AUSTIN (KXAN) — Halloween is just days away and thrift stores in Austin are buzzing with people putting the finishing touches on their costumes. For Goodwill Central Texas, Halloween sales account for 5 percent of total annual revenue, with approximately 800,000 people shopping the stores during the holiday season.

Money spent goes to greater gain: funding job training and career placement programs at Goodwill Career & Technical Academy. Nearly 90 percent of the revenue raised during the Halloween season goes to those courses, officials said.

“We really focus on in-demand career certifications that help people get gainful employment,” said Jennifer Carter, Goodwill Central Texas’ chief mission officer, adding, “It’s really cool to see people just get fired up and learn a new skill. “

Some of these programs include medical assistant training, Python code programming, and working in the electrical trade.

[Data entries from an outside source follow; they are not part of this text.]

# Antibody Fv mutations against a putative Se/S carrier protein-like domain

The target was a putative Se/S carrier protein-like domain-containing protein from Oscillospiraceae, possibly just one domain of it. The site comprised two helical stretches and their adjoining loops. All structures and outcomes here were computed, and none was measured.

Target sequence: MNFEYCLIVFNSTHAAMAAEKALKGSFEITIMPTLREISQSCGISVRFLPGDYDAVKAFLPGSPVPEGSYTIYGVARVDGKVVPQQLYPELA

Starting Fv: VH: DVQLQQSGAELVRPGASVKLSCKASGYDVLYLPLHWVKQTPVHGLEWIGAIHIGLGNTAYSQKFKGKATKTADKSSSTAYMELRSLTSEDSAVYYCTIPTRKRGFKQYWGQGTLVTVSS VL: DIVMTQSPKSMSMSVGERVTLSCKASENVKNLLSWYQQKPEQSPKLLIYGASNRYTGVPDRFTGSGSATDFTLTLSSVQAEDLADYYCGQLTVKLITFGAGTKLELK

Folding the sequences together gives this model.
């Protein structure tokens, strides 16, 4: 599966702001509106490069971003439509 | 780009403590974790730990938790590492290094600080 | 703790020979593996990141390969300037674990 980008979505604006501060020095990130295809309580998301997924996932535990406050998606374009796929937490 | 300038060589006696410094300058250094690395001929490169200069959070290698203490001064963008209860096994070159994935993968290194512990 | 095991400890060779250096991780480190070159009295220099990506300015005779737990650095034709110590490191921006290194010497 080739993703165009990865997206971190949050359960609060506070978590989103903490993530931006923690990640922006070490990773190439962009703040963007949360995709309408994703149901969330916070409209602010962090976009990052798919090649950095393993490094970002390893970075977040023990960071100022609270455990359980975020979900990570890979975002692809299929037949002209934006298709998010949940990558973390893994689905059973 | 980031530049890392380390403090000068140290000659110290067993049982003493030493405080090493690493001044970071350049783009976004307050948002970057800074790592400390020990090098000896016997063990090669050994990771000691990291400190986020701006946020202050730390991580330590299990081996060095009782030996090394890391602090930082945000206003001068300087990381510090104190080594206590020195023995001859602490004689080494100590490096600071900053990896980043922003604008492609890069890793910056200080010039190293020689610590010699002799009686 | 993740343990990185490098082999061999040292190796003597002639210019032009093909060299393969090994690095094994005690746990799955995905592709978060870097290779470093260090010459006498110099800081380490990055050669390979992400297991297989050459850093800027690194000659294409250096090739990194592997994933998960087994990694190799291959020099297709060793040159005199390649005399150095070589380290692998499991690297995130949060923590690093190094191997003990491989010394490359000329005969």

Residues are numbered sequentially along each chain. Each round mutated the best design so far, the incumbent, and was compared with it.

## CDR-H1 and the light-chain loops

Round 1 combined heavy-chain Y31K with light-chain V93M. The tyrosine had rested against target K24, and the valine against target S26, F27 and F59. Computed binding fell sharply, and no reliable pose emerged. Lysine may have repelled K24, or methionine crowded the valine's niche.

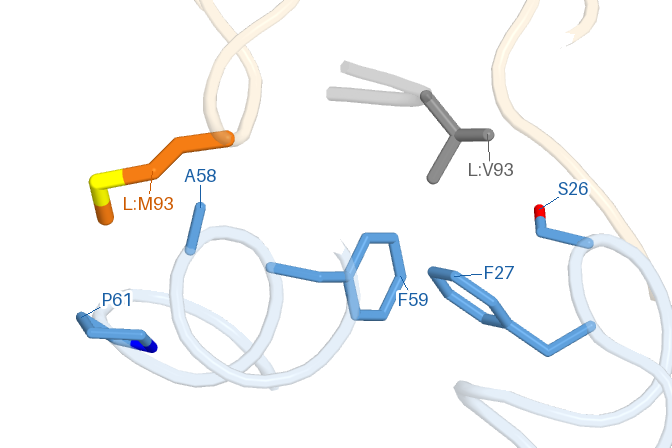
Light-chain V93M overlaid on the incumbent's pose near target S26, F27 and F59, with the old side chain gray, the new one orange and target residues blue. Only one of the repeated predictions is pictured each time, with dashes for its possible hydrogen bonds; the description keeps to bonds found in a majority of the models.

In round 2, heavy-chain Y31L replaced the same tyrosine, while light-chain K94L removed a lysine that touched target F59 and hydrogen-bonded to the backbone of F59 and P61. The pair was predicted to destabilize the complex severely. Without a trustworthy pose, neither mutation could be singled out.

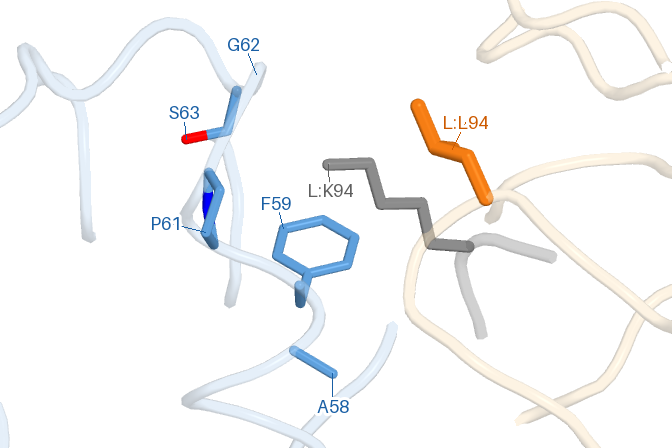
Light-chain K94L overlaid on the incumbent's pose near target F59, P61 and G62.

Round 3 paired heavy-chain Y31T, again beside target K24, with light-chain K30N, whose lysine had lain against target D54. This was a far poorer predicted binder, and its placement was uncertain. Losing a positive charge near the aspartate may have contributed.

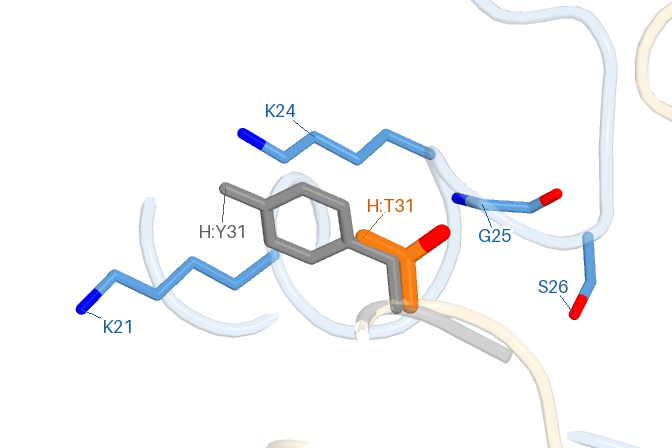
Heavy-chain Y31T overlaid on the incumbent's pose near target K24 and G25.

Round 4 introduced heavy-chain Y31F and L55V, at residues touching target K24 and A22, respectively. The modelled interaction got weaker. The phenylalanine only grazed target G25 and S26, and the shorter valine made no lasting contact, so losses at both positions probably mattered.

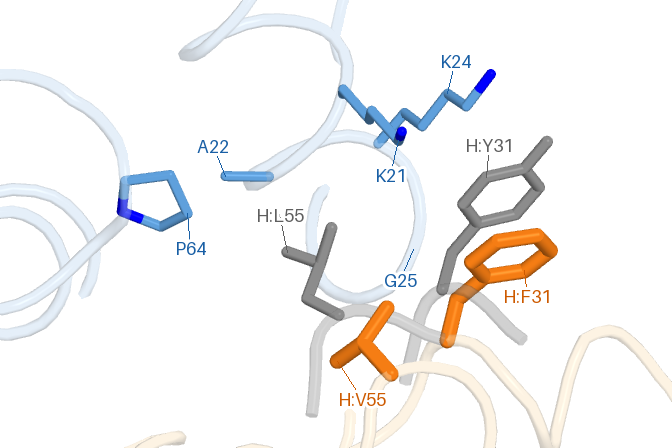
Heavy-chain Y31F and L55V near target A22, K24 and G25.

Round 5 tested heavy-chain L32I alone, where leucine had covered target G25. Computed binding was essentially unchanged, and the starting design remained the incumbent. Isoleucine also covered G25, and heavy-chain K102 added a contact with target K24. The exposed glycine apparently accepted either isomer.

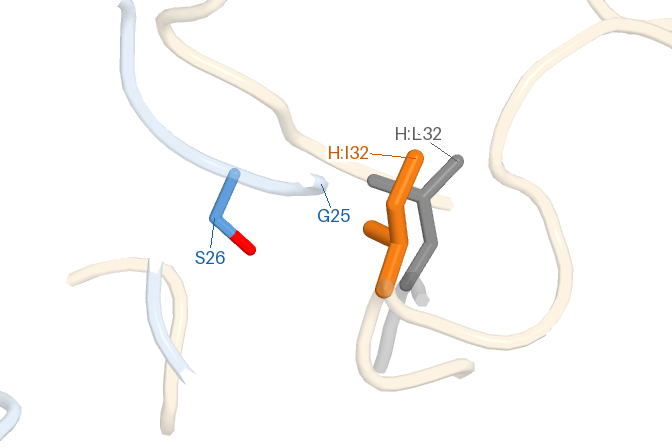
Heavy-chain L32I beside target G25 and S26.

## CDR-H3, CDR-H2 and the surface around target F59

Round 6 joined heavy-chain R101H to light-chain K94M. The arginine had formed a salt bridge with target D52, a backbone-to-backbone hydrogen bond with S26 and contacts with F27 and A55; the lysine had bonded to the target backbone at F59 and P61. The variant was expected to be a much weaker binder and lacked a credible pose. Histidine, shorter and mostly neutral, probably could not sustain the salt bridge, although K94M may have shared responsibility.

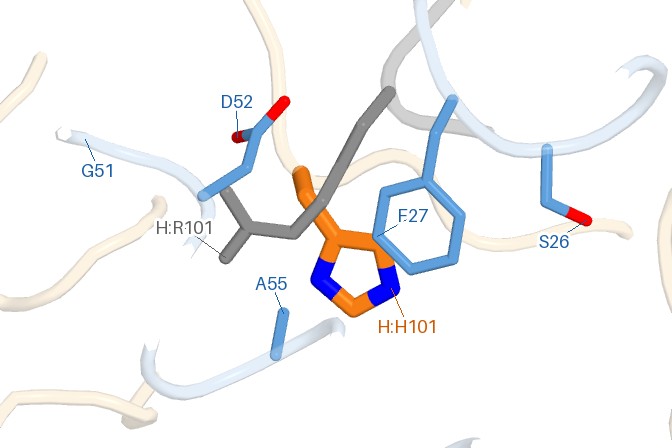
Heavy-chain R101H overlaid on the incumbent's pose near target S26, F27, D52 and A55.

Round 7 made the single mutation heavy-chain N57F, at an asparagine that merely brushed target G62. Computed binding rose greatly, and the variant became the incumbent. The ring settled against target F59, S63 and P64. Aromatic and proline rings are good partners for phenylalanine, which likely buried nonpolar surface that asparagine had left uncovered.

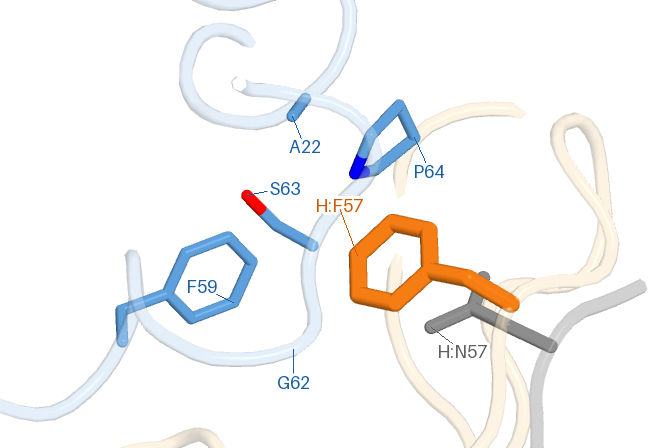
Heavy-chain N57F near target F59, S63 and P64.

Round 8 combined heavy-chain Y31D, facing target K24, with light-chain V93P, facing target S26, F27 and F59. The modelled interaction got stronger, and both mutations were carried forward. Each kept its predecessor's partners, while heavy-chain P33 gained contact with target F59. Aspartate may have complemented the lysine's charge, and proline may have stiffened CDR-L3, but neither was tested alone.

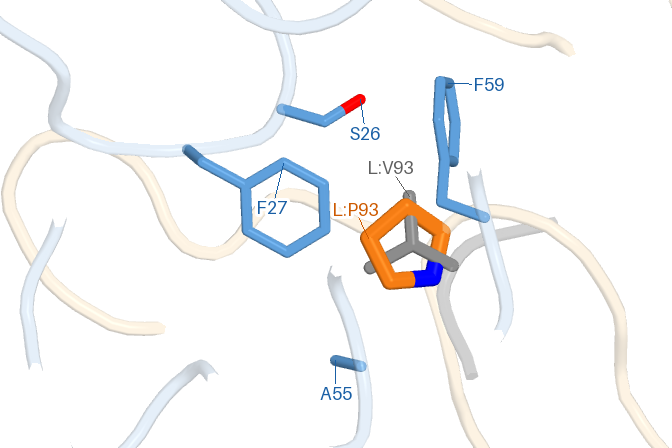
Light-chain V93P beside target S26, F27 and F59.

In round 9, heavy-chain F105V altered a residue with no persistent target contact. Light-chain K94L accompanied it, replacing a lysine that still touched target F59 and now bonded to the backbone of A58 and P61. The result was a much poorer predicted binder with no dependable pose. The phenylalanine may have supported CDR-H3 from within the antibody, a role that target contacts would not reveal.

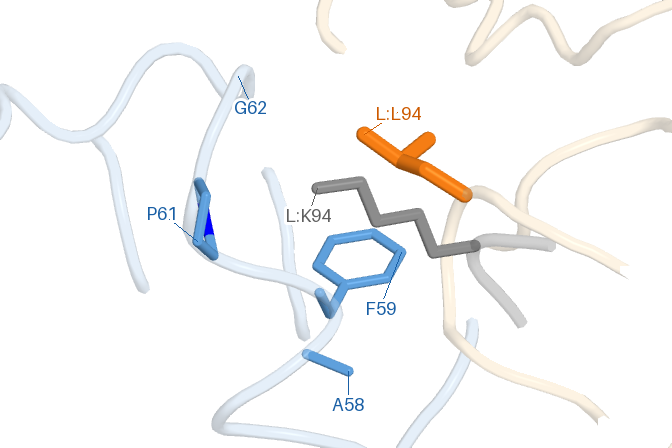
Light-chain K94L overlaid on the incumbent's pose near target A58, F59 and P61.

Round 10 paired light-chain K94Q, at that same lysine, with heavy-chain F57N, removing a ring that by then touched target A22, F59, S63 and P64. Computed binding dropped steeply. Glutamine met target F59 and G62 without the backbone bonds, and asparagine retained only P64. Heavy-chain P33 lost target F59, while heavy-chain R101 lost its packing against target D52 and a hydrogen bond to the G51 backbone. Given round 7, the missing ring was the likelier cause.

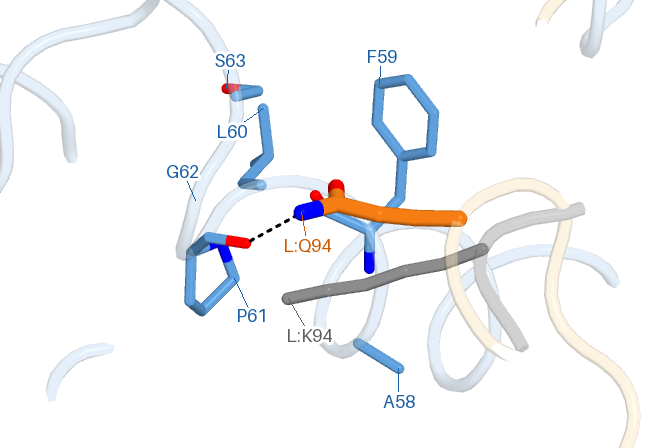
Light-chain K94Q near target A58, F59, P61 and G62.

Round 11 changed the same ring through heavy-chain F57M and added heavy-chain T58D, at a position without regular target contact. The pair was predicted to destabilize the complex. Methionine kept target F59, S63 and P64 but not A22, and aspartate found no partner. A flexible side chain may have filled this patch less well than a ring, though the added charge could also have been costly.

Officials said these courses often benefit people who were previously incarcerated or who may not have had access to technical training courses or higher education.

For Goodwill Central Texas staff, they said they love seeing the creativity customers put into their Halloween costumes and how to bring their visions to life.

This season, some popular favorites include zombies, Brides of Frankenstein and characters from popular TV series, North Lamar Goodwill General Manager Lana Ayers told KXAN. As for the children? Well, some classics like Harry Potter never go out of style, she added.

For those shopping on a budget, Ayers recommended looking to Goodwill Central Texas’ general clothing donations for inspiration.

“Using the donated items that we get, the clothing and trying to match and get as close as possible to the idea or the character that they’re trying to play,” she said.

Tiffany Davis, head of retail at the North Lamar Goodwill, dressed as a holiday scarecrow when we interviewed her, said this time of year is the perfect time for people to tap into their creative juices.

“I just come in here and create a character and have an imagination and just… have a good time,” she said, smiling.